EXCERPTED DATA below:
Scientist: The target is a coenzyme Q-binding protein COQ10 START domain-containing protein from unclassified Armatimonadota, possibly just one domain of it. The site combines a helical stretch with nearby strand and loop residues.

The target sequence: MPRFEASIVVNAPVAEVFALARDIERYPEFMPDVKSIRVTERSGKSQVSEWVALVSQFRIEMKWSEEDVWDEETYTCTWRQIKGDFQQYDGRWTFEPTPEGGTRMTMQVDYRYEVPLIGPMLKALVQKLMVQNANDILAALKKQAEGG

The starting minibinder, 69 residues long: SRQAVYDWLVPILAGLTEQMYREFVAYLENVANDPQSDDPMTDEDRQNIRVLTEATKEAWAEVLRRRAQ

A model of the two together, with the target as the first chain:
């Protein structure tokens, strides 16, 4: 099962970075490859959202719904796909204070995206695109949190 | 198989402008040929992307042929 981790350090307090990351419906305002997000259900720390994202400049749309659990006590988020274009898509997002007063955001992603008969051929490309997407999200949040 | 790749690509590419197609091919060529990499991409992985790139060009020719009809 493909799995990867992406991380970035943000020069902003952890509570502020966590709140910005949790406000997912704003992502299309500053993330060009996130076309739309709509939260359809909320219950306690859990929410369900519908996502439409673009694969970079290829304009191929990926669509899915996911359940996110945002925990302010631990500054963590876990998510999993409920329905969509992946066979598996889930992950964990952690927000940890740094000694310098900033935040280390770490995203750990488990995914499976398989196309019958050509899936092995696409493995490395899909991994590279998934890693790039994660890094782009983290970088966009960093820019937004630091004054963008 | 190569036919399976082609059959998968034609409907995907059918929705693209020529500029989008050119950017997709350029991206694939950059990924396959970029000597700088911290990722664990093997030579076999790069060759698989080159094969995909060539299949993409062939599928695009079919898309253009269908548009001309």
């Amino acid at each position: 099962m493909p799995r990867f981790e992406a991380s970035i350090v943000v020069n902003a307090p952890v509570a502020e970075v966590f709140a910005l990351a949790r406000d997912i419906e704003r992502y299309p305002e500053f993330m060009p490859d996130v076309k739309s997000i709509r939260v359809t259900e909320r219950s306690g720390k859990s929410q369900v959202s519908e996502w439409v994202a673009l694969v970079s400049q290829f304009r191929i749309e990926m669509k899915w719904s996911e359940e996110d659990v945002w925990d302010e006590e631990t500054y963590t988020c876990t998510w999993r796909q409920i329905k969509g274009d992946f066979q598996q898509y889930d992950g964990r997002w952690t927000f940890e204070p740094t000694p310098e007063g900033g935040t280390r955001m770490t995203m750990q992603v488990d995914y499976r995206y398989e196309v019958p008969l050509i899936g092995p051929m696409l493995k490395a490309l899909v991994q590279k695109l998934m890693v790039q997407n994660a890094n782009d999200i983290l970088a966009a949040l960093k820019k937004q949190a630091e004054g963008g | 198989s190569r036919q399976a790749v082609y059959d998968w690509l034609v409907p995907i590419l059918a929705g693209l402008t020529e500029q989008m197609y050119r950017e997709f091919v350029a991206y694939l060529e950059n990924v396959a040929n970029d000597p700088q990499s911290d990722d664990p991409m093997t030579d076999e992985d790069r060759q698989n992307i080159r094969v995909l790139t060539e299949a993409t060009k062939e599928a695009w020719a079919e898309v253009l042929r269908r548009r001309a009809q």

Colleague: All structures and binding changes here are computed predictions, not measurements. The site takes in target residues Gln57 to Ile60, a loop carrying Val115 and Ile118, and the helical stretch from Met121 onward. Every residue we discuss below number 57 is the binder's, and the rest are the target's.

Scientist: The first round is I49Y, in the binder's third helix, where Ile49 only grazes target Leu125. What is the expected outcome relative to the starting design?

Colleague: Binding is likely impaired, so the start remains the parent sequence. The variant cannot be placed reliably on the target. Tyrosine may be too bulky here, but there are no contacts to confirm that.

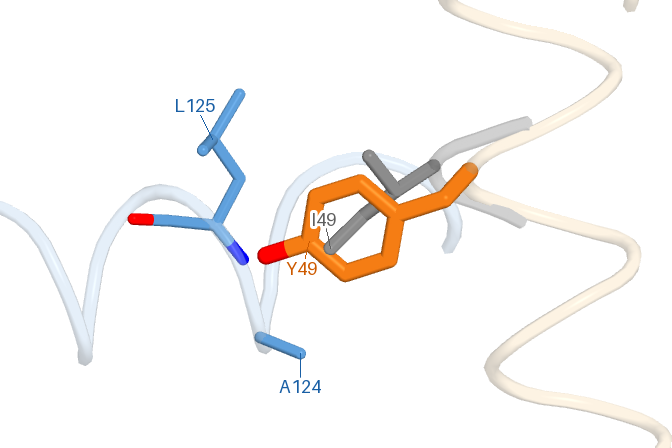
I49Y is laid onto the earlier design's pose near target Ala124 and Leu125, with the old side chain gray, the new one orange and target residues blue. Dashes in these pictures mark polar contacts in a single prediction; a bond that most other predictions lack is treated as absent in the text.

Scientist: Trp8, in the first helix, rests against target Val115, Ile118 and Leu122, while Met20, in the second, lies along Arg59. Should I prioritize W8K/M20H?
End of EXCERPTED DATA.
__TASK DETAILS__:
Show every line of the entries above where the word "helical" occurs.

__SOLUTION FOR THIS PROBLEM__:
Scientist: The target is a coenzyme Q-binding protein COQ10 START domain-containing protein from unclassified Armatimonadota, possibly just one domain of it. The site combines a helical stretch with nearby strand and loop residues.
Colleague: All structures and binding changes here are computed predictions, not measurements. The site takes in target residues Gln57 to Ile60, a loop carrying Val115 and Ile118, and the helical stretch from Met121 onward. Every residue we discuss below number 57 is the binder's, and the rest are the target's.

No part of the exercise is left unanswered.